■ WORK INSTRUCTIONS ■
Count the lines in the entries below that include the word "patch". Give nothing but the number.

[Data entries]
────────────────────

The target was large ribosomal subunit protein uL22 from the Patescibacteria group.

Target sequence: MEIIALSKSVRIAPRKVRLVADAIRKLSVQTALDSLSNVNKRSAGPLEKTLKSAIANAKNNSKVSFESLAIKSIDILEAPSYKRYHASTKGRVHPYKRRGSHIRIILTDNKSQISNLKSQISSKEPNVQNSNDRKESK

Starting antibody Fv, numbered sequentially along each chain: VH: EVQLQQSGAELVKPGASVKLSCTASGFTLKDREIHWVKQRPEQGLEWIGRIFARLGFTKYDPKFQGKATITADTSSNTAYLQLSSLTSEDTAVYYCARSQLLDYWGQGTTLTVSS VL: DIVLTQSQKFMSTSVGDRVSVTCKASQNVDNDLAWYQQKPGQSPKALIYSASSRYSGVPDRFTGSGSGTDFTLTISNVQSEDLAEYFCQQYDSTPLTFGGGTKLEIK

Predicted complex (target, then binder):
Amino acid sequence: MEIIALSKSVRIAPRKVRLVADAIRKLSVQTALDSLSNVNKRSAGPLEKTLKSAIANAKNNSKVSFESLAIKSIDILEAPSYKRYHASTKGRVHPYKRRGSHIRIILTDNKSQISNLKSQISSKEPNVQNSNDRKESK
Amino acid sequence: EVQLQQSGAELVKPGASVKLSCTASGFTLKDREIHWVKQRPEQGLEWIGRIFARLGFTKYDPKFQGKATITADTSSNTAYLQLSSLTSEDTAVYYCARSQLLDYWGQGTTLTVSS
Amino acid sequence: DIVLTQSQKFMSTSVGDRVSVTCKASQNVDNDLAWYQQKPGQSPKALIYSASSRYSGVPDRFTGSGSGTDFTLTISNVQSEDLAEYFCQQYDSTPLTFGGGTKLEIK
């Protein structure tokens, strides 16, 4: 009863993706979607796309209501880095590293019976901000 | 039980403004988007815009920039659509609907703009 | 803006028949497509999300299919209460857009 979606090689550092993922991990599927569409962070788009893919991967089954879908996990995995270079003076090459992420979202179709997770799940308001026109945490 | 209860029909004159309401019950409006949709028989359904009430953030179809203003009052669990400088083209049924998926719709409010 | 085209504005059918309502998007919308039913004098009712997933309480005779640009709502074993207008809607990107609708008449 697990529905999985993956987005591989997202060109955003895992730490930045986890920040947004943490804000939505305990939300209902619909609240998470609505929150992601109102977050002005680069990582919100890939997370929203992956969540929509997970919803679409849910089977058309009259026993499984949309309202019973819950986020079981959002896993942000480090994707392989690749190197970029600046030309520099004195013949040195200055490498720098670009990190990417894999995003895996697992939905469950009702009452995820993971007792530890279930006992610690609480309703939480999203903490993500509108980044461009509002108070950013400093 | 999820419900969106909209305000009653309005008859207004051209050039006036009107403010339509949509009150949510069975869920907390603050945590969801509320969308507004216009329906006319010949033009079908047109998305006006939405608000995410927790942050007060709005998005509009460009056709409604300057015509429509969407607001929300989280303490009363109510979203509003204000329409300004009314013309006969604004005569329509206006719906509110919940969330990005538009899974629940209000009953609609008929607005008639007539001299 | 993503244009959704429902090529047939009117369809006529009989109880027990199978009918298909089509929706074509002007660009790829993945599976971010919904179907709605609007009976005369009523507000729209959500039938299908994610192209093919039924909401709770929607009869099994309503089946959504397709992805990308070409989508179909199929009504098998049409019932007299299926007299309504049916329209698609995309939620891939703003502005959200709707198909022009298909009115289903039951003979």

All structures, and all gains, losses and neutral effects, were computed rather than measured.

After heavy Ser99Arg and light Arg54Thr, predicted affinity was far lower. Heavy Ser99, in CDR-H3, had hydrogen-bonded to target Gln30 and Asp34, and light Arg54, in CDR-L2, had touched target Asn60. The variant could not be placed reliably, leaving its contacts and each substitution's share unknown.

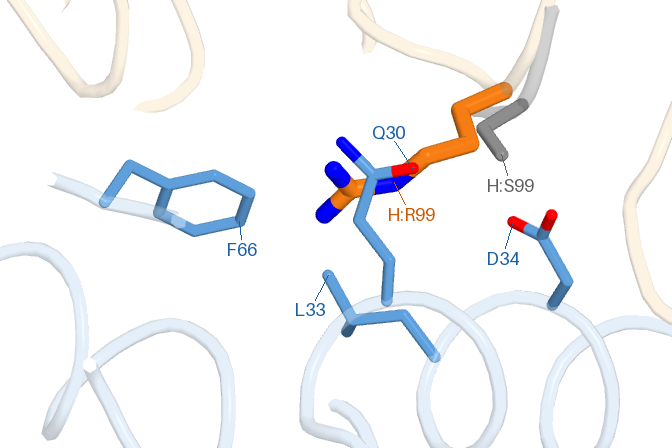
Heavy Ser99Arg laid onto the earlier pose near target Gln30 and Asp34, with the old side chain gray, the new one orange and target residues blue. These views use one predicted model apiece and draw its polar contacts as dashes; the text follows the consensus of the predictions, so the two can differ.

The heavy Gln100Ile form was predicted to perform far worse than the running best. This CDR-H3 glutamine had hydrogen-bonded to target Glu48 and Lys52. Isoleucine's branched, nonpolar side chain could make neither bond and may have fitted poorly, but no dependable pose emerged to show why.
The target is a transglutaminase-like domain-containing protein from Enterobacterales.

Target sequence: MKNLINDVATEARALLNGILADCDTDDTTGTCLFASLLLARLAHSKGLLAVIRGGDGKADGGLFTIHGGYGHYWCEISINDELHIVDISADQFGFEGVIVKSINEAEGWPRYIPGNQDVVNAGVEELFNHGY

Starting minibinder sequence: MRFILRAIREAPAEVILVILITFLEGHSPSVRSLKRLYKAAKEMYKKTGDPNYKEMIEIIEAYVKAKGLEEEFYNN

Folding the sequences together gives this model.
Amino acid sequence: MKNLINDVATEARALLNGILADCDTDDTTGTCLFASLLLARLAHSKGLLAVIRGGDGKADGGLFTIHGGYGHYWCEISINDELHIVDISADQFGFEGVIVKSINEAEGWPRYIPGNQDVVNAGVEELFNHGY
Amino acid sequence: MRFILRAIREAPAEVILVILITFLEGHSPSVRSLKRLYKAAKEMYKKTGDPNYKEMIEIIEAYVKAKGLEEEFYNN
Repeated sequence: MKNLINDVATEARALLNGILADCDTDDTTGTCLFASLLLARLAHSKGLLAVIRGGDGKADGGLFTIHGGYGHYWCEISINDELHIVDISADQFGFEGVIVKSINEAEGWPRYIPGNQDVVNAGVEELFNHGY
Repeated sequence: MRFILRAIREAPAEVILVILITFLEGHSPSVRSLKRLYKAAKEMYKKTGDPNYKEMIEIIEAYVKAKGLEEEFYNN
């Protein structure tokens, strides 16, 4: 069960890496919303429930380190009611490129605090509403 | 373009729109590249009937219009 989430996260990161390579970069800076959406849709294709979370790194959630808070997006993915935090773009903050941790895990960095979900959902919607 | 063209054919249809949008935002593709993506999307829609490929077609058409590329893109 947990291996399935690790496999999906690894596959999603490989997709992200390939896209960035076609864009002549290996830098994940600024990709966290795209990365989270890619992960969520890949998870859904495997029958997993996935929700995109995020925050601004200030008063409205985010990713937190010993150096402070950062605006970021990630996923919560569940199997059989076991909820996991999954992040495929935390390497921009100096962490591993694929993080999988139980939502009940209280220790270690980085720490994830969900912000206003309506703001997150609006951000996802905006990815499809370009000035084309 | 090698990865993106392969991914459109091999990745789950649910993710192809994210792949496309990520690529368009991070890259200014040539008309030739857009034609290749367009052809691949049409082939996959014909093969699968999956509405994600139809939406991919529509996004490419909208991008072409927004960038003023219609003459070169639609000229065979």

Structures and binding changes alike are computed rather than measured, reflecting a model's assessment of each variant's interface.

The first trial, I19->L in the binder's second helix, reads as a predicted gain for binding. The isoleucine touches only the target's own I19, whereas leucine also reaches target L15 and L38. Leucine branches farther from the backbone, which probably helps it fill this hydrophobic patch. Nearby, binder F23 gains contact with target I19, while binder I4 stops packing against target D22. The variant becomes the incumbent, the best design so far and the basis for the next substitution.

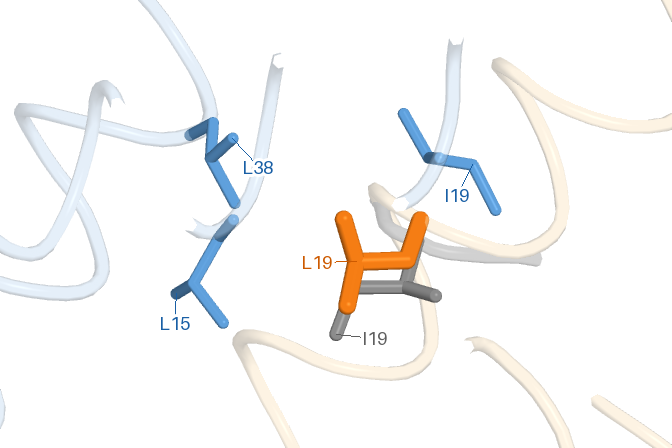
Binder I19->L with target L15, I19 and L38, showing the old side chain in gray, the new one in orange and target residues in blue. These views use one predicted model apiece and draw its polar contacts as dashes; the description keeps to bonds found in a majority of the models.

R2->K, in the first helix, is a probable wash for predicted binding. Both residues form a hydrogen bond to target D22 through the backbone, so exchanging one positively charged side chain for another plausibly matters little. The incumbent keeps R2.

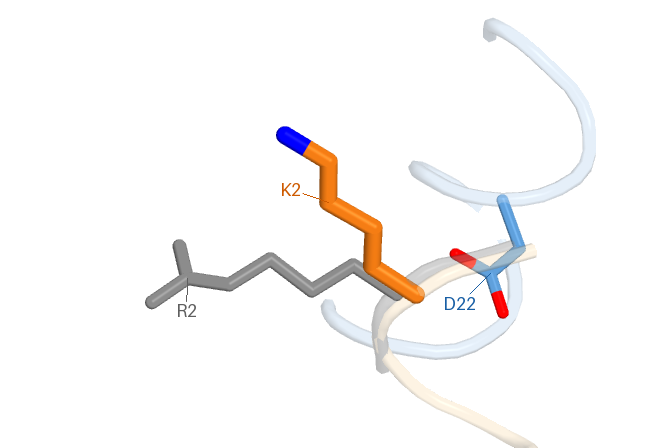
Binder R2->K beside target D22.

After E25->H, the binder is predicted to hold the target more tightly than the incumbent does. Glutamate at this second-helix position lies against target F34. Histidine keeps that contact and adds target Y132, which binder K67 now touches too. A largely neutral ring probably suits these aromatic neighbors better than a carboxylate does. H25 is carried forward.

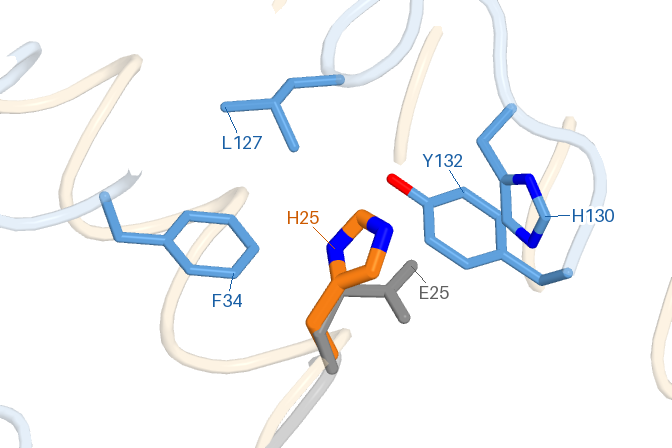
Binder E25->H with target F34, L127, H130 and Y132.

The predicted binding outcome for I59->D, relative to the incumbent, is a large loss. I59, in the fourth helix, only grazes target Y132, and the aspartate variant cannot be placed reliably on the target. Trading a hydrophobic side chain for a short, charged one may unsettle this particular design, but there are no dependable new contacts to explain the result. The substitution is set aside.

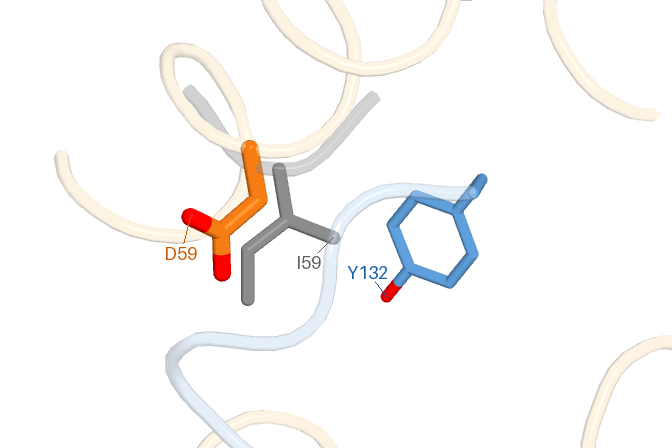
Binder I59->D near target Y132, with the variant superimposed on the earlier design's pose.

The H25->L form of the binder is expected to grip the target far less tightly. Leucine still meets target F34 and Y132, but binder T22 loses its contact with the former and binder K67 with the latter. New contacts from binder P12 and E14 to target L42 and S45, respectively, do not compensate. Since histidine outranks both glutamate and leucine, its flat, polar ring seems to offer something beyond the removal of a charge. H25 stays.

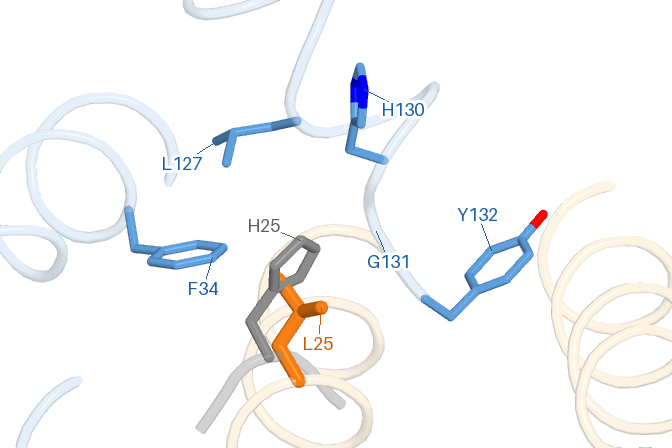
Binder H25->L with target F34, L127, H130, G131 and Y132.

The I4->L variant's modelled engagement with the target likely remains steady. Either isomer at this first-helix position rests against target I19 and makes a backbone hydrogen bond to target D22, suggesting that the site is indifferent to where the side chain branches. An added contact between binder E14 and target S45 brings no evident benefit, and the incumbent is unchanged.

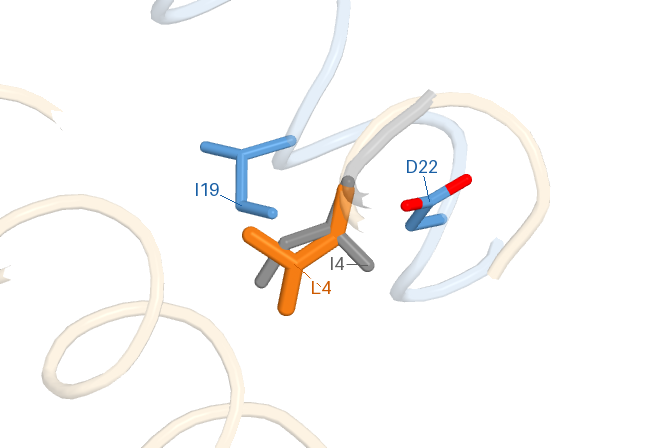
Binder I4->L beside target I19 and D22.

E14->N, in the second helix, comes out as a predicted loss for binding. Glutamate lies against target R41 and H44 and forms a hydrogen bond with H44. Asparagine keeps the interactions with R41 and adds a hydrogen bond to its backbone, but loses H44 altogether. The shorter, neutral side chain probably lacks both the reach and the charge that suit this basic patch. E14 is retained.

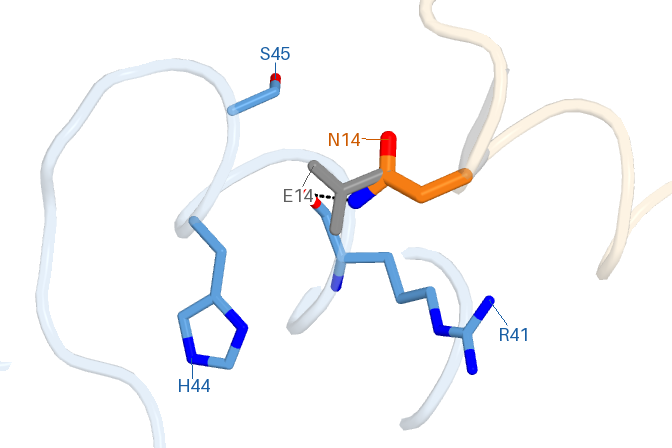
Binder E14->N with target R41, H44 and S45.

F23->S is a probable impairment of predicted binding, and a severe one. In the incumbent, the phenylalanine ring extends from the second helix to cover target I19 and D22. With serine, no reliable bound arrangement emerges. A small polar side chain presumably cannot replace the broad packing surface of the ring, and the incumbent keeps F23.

────────────────────

■ EXERCISE RESPONSE ■
2